Os autores examinam como a China está reforçando sua segurança alimentar alavancando a América Latina como celeiro no exterior, as implicações para os objetivos mais amplos da China (incluindo a preparação para uma potencial guerra ou ruptura geopolítica) e se as medidas de Pequim representam desafios para a segurança alimentar dos EUA. Este artigo também analisa as respostas políticas dos EUA às propostas agrícolas da China no Hemisfério Ocidental e em seu próprio território.

Estratégia de Segurança Alimentar da China: Contexto Histórico e Desenvolvimentos Recentes
Alimentar o país mais populoso do mundo tem sido, há muito tempo, central para a formulação de políticas chinesas. Já em 1996, Pequim estabeleceu uma meta de 95% de autossuficiência em grãos em um documento sobre segurança alimentar. A importância da autossuficiência alimentar só cresceu sob o governo do presidente Xi. Entre 2013 e 2024, Xi mencionou “segurança alimentar” em mais de 450 discursos e reuniões — uma frequência que reflete intensa preocupação. Essa urgência decorre de três desafios inter-relacionados: aumento da demanda por alimentos, restrições à produção nacional e dependência de importações estrangeiras (Zhang & Donnellon-May, 2023).

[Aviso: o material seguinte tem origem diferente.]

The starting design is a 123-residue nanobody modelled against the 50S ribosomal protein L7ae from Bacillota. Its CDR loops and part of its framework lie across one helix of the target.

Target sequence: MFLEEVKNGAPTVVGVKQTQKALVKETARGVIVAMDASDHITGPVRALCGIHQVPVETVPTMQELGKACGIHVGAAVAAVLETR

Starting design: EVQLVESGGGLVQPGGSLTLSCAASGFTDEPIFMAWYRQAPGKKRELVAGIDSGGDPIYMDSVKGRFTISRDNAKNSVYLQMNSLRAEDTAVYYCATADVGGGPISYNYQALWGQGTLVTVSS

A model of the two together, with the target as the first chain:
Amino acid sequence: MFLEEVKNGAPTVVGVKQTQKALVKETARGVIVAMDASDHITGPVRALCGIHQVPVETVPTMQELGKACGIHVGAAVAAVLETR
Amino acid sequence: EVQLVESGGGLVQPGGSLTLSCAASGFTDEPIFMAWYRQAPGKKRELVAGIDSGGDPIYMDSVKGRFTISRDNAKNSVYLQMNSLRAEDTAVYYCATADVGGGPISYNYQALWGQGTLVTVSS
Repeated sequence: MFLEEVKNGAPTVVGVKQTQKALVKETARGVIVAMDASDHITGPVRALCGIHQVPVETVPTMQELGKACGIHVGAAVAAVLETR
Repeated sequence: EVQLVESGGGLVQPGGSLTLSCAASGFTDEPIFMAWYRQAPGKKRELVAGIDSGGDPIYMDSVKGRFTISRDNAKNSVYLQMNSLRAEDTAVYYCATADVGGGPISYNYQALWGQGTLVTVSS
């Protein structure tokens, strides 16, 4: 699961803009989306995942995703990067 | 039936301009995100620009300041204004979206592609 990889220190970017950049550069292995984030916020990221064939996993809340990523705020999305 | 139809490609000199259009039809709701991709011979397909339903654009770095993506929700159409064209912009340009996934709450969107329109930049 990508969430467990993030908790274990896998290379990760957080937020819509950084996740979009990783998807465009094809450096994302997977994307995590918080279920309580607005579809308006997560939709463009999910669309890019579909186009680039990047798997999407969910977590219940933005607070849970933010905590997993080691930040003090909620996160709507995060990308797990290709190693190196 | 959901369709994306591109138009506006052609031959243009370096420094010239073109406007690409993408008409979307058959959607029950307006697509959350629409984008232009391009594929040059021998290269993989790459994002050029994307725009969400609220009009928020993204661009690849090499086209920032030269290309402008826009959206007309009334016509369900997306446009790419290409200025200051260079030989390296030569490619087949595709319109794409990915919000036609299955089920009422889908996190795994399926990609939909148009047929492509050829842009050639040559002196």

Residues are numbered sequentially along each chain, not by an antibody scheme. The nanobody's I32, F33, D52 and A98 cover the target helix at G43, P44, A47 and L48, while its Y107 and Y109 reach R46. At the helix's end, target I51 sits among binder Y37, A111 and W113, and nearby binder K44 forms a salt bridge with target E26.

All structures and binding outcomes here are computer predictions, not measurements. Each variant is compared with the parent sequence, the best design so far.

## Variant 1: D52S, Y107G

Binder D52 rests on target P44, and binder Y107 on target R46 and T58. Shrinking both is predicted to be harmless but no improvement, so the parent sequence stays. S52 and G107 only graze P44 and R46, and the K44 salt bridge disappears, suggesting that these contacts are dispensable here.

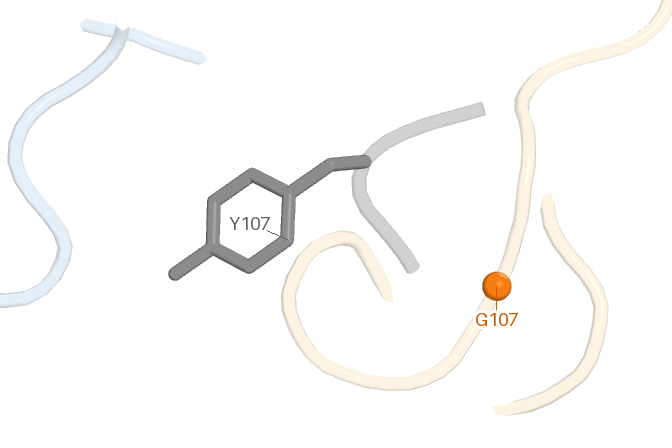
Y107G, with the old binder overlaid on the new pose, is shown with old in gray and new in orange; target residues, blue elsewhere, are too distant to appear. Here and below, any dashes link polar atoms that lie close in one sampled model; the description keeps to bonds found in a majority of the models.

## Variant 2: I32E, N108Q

O rápido crescimento econômico e o aumento da renda da China impulsionaram uma mudança na dieta para carne e laticínios, multiplicando a necessidade de ração animal, como a soja. No entanto, as terras agrícolas chinesas são limitadas e estão sob pressão devido à urbanização, poluição e erosão. As terras aráveis diminuíram em mais de 12 milhões de hectares desde 2009, e a escassez de água prejudica ainda mais a produção agrícola (FAO, 2022). Esses fatores levaram a China a se tornar um importador líquido de alimentos em 2004 e, em 2021, o maior importador mundial de alimentos. Em 2023, a China gastou cerca de US$ 215 bilhões em importações de alimentos (Mei, 2025).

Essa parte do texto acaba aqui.